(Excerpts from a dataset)
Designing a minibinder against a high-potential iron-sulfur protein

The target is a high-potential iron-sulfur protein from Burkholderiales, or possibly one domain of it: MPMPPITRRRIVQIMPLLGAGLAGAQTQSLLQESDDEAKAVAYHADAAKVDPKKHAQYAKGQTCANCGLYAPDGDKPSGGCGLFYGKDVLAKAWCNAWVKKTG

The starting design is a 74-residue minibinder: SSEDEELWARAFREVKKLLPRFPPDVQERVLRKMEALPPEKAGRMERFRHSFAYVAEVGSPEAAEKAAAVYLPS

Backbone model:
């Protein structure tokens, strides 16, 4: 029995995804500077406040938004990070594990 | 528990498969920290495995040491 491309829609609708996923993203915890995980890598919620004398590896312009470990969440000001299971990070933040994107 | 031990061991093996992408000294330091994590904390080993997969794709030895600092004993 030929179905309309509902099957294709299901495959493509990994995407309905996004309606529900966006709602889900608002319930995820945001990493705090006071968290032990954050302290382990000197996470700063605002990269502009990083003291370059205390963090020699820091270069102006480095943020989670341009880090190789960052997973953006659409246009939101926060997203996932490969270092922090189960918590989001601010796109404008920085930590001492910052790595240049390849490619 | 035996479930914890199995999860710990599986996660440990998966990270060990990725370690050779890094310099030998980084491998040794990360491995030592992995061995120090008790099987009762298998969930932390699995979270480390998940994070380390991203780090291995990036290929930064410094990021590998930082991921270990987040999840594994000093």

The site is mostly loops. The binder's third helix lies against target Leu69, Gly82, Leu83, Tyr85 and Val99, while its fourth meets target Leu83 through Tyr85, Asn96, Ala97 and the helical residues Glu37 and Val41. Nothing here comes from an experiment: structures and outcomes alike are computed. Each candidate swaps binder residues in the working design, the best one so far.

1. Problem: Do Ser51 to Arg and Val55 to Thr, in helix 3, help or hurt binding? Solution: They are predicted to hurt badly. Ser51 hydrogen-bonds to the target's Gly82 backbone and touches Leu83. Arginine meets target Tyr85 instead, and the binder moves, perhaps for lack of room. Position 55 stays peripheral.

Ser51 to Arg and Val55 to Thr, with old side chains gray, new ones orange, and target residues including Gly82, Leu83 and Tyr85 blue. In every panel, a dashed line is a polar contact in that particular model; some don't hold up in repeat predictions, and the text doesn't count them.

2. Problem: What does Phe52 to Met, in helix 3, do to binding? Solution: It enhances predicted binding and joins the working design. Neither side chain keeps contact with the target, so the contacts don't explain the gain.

Your goal: The result is a copy of every line above where the word "with" shows up.

Exercise result:
Ser51 to Arg and Val55 to Thr, with old side chains gray, new ones orange, and target residues including Gly82, Leu83 and Tyr85 blue. In every panel, a dashed line is a polar contact in that particular model; some don't hold up in repeat predictions, and the text doesn't count them.
2. Problem: What does Phe52 to Met, in helix 3, do to binding? Solution: It enhances predicted binding and joins the working design. Neither side chain keeps contact with the target, so the contacts don't explain the gain.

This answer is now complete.